Small data approaches like transfer learning are widely being used nowadays. Transfer learning is the reuse of a pre-trained model on a new problem. It is currently very popular in deep learning because it can train deep neural networks with comparatively little data.Scientists train machines using transfer learning, enabling them to work in various fields. For example, researchers in India have successfully used transfer learning to train a machine to locate kidneys in ultrasound images by using only 45 training examples. Transfer learning is expected to grow more soon.

One of the major challenges of AI is that machines require generalization, i.e., to provide proper answers to questions in which they are trained because transfer learning is transferring knowledge. But it is possible even with limited data. Transfer learning is being used for the diagnosis of cancer, playing video games, spam filtering, and many more. Advanced AI tools and techniques are opening new possibilities to train AI with small data and change processes.
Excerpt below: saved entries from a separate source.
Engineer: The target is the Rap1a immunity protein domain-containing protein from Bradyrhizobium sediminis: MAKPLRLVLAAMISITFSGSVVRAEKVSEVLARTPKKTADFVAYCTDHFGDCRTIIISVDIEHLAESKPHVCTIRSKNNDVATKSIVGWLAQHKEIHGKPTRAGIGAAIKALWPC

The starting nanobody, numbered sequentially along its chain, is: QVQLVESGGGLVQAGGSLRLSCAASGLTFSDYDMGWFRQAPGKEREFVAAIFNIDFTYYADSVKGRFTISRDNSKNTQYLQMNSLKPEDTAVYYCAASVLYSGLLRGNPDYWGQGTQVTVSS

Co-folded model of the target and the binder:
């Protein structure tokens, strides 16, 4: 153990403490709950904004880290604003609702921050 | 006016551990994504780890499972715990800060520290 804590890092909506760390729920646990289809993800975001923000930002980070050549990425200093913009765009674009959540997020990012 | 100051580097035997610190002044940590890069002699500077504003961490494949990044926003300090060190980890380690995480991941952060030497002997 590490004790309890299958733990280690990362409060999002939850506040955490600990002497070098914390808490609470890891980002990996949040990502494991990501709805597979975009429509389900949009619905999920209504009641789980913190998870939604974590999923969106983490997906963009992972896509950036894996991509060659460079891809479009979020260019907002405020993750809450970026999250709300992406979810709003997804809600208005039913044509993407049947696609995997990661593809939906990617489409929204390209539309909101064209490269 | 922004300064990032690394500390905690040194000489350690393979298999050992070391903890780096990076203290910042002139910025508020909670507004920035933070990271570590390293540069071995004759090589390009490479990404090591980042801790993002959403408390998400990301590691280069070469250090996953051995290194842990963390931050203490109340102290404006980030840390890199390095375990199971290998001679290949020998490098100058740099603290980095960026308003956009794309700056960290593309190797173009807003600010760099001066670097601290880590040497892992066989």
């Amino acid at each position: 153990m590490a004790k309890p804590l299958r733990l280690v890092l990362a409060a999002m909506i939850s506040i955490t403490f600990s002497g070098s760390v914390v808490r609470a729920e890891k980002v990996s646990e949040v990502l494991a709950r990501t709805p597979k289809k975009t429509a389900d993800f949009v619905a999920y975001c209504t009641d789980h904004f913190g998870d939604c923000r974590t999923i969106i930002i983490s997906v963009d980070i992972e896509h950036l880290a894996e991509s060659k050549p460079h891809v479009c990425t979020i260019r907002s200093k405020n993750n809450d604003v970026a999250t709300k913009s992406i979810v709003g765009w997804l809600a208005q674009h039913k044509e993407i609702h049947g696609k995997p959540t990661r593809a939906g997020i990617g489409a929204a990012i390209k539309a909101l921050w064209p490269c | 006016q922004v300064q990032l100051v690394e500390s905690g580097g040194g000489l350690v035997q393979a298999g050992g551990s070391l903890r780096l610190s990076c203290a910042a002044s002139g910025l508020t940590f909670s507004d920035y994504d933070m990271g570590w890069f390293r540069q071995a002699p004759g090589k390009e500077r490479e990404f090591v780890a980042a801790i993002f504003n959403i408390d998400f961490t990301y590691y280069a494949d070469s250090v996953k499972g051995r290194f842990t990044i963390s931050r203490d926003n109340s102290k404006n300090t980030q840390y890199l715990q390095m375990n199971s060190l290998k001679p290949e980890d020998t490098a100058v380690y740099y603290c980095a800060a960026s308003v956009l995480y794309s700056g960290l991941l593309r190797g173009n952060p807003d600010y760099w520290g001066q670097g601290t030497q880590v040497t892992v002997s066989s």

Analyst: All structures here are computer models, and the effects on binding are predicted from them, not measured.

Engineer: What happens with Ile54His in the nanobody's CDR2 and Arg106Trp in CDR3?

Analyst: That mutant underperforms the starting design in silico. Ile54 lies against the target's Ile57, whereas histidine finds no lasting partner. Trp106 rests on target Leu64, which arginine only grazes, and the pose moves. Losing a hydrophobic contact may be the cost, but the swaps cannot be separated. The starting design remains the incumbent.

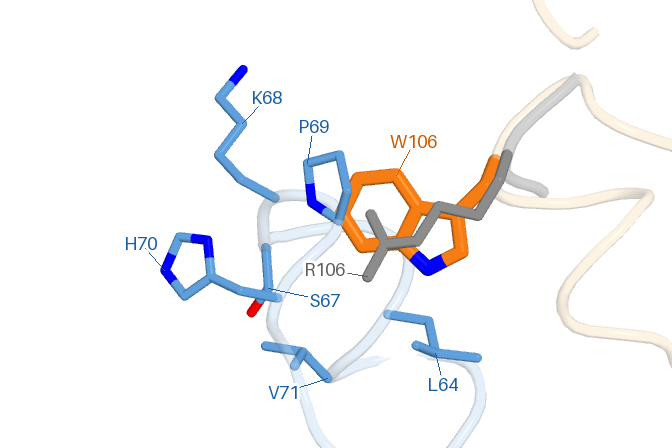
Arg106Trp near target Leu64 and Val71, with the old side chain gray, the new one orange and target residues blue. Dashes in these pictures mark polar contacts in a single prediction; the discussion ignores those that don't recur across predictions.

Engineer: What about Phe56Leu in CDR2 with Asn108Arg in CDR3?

For training entire AI systems or machines, large organizations are using thousands of small data.

Small Data calls for Casual AI

Small data calls for more tailor-suited AI systems, too. Causal AI represents the next frontier of artificial intelligence. This technology has been developed to reason about the world in a similar way to humans. While we can learn from extremely small datasets, causal AI has been developed to do the same. Causal AI is the only technology that can reason and make choices like humans do. It utilises causality to go beyond narrow machine learning predictions and can be directly integrated into human decision-making. It is the only AI system organisations can trust with their biggest challenges – a revolution in enterprise AI.

Technically speaking, causal AI models can learn from minuscule data points owing to data discovery algorithms – a novel class of algorithms designed to identify important information through very limited observations – just like humans. Causal AI can also enable humans to share their own insights and pre-existing knowledge with the algorithms, which can be an innovative way of generating circumstantial data when it doesn’t formally exist.
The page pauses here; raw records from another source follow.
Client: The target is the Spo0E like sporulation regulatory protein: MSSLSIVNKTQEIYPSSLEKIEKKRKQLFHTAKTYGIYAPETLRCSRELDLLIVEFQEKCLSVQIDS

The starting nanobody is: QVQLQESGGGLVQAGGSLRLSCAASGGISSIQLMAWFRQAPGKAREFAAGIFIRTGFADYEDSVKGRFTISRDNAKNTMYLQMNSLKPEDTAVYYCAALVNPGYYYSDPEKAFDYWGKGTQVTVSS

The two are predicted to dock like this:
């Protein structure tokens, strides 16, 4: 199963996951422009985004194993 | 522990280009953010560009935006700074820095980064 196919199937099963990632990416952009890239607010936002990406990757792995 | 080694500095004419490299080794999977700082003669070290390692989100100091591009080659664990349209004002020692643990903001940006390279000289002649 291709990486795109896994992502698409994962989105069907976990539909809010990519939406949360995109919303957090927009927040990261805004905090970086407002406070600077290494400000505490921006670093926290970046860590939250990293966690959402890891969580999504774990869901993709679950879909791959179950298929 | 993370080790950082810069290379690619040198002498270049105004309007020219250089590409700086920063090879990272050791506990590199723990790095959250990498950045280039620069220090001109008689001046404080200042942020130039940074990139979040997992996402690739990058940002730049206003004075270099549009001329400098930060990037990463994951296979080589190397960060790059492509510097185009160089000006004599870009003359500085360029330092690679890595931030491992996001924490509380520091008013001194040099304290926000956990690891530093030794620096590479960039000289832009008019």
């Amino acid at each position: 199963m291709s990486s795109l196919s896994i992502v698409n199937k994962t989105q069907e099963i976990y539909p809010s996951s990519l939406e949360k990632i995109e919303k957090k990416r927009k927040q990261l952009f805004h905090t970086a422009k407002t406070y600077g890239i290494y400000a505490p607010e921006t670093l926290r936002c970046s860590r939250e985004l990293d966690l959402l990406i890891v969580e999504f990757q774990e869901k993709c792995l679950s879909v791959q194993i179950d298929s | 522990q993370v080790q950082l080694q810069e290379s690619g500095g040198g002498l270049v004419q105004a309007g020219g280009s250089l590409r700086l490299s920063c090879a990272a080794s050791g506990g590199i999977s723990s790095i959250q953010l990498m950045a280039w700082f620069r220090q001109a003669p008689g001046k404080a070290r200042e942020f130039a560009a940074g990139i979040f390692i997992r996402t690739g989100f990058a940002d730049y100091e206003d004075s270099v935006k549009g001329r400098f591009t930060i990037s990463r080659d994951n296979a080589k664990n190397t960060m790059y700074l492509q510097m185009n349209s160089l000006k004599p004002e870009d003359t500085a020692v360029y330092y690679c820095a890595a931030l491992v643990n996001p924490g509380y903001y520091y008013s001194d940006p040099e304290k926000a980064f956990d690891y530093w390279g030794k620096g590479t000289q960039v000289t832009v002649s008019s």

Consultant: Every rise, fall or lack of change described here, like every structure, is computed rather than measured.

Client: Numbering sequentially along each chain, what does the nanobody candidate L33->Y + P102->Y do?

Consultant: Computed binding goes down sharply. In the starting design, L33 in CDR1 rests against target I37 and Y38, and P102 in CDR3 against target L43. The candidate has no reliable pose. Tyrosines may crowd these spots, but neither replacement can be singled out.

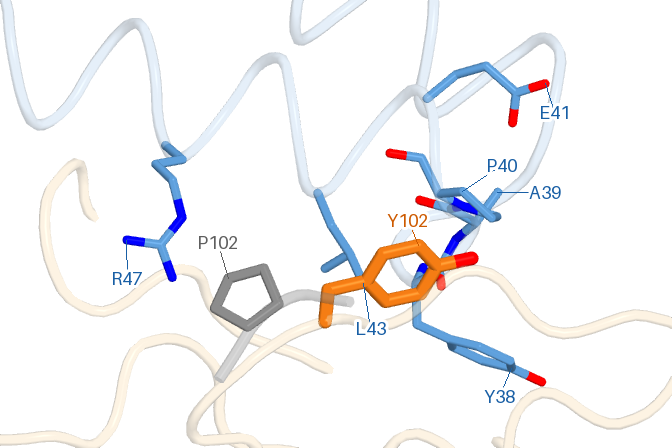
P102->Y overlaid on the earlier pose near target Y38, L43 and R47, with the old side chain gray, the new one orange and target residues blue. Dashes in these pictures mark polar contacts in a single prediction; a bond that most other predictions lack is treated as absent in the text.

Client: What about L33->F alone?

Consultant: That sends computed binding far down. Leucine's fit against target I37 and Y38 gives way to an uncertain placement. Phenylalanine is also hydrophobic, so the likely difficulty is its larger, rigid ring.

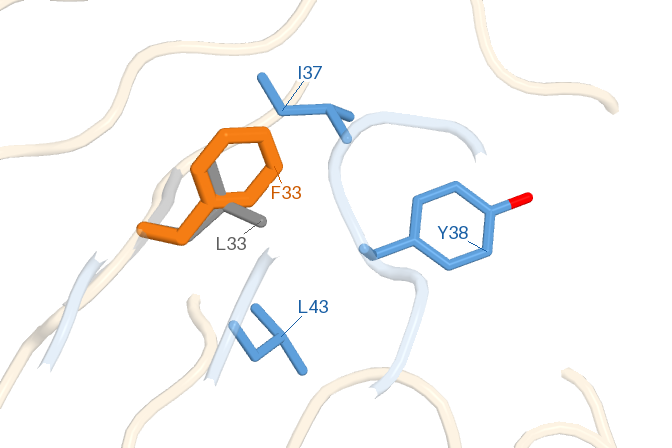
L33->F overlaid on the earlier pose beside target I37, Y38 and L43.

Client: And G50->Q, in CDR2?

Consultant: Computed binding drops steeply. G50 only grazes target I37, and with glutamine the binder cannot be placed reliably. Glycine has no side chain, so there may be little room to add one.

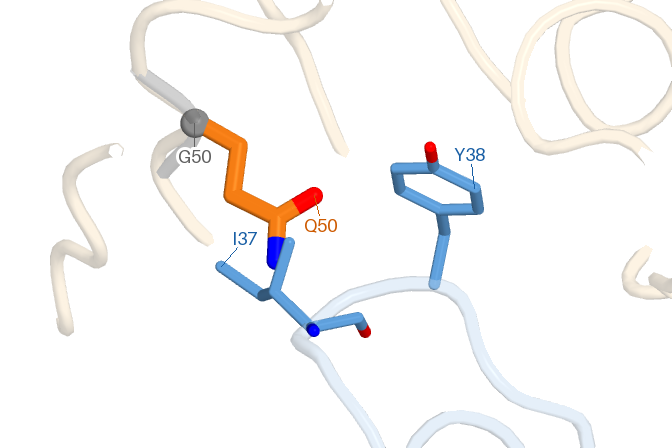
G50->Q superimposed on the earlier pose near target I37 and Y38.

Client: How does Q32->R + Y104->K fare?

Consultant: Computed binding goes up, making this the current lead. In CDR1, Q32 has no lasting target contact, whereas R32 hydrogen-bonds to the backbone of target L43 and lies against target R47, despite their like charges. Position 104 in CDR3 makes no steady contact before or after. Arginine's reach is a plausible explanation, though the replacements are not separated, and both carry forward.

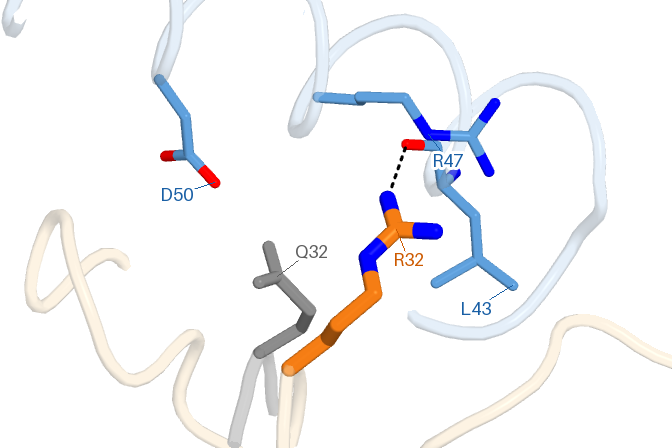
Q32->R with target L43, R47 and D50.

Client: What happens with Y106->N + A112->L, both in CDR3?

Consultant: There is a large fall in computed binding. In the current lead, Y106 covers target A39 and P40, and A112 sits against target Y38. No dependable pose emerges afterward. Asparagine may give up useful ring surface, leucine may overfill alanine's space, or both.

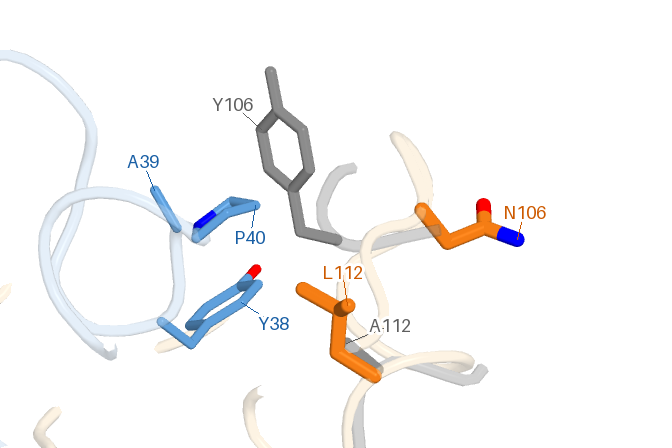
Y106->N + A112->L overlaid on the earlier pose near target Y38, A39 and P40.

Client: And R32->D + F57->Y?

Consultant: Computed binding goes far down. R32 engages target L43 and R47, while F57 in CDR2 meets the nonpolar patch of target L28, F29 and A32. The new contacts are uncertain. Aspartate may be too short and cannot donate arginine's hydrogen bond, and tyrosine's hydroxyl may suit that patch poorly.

In business terms, this means that casual AI algorithms can be fed small data across a range of different sources to identify recurring themes that typical augmented reality would be unable to address. As the technology continues to emerge, we’re likely to see casual AI identify more consumer insights for marketers through the wealth of information businesses generate across a range of touchpoints. This can breathe new life into small data models and equip businesses with a more manageable approach to organising their data in the future.